**Aim of the exercise:**
Your answer must hold only the lines below from the line containing "Tyrosine in place of Phe54, with" through the line containing "## Trp54 and Ile55", each reproduced exactly.
*** Input data
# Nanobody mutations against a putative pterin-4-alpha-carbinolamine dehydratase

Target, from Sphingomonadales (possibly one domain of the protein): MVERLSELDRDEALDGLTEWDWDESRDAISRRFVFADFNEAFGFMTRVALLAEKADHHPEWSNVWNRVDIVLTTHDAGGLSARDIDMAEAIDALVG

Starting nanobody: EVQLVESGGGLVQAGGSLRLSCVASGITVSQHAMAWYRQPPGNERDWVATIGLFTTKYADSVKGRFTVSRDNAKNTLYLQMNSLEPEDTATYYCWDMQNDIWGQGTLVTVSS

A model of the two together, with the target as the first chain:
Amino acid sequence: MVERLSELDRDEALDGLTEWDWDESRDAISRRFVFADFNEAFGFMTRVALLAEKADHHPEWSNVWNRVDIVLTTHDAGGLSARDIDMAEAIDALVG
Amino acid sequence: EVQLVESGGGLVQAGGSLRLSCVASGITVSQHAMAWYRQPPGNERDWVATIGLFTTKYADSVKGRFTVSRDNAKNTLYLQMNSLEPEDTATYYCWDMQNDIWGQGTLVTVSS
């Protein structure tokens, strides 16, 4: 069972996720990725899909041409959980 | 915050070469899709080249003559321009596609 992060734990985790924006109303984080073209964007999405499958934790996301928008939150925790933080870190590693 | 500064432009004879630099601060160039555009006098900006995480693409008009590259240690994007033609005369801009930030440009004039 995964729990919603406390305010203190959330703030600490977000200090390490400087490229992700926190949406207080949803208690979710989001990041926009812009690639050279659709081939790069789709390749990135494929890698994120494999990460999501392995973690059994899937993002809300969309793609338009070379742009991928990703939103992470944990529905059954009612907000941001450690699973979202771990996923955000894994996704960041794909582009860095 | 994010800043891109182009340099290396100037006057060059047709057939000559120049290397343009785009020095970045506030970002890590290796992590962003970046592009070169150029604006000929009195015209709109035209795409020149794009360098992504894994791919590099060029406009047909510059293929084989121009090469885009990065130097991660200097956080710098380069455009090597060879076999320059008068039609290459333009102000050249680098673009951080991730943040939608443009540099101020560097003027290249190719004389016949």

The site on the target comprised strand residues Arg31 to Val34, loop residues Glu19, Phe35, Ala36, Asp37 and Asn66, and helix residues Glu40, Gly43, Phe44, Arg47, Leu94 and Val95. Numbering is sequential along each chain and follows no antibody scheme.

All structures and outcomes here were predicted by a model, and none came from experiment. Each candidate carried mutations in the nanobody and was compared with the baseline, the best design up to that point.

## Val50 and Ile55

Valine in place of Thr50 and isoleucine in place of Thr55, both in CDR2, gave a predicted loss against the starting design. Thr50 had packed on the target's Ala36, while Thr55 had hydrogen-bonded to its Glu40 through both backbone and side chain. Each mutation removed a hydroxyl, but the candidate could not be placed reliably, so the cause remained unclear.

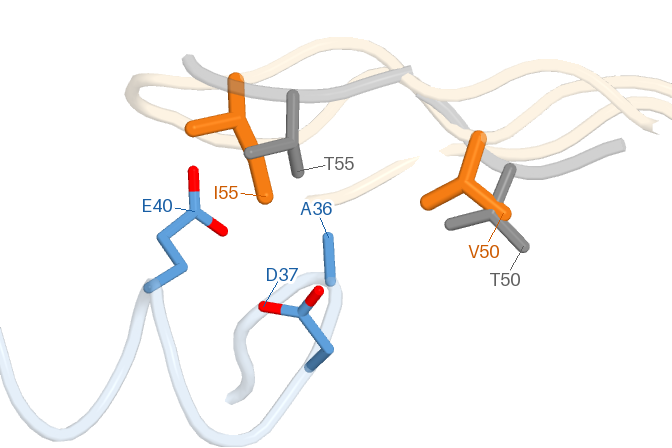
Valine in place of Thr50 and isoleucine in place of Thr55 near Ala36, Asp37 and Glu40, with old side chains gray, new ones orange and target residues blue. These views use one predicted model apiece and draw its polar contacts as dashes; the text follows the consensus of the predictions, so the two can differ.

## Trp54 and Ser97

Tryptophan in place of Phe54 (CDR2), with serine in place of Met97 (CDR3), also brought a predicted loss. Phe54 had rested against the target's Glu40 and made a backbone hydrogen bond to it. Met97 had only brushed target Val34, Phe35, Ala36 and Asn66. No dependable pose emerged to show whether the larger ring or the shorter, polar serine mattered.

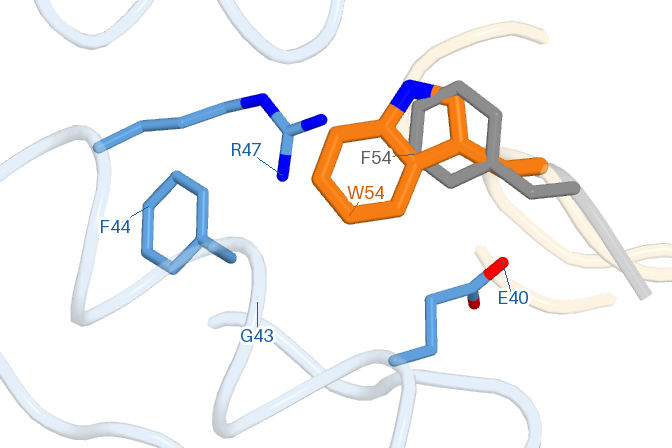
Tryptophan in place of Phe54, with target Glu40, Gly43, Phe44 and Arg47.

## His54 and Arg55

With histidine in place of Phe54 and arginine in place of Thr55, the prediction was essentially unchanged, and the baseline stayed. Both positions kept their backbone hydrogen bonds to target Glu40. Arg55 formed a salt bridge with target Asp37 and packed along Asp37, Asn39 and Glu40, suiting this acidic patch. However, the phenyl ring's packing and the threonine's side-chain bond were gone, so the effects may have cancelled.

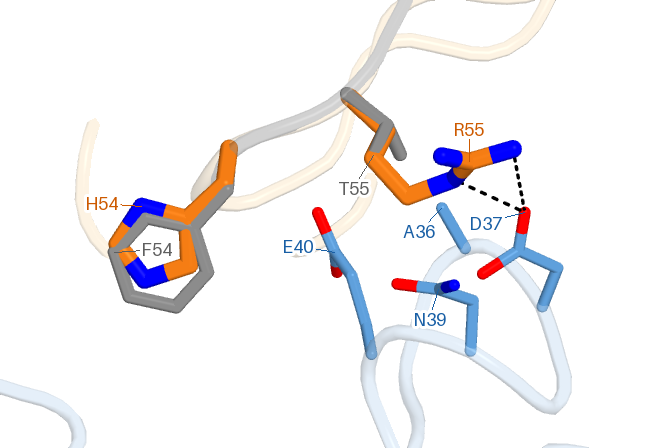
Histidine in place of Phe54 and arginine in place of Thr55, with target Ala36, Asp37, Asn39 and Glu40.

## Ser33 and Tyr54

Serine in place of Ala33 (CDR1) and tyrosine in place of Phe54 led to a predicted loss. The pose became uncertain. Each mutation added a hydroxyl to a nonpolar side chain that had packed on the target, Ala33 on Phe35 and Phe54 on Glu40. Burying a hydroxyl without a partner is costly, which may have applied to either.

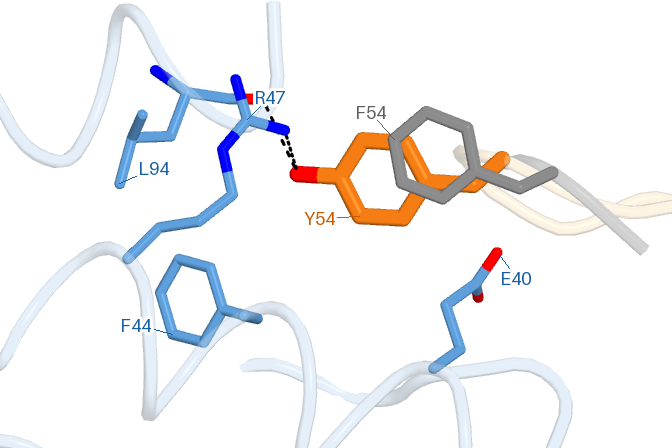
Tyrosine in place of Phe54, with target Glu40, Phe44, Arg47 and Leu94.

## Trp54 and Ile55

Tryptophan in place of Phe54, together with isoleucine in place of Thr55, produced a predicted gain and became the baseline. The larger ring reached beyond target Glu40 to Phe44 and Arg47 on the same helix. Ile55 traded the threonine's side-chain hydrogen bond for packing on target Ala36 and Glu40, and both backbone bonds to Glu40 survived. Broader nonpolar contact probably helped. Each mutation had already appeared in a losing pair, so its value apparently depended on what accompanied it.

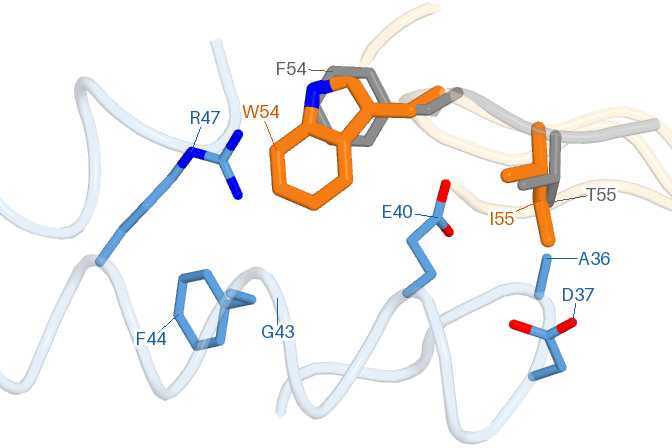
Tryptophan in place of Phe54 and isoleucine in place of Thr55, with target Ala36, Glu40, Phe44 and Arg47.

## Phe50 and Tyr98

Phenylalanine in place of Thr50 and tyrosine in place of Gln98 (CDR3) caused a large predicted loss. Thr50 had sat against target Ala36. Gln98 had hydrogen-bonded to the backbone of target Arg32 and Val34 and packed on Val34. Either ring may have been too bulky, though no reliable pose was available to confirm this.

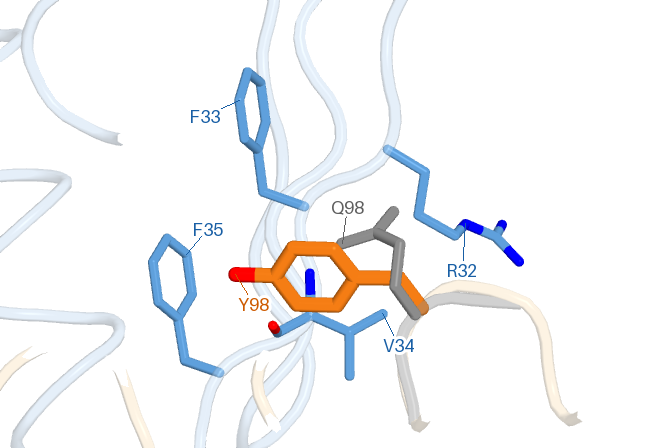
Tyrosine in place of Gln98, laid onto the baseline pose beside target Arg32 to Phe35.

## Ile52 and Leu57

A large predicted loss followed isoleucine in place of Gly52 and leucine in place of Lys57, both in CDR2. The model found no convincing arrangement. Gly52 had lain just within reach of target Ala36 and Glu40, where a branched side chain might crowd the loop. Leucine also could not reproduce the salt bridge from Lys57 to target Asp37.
******
**Exercise response:**
Tyrosine in place of Phe54, with target Glu40, Phe44, Arg47 and Leu94.

## Trp54 and Ile55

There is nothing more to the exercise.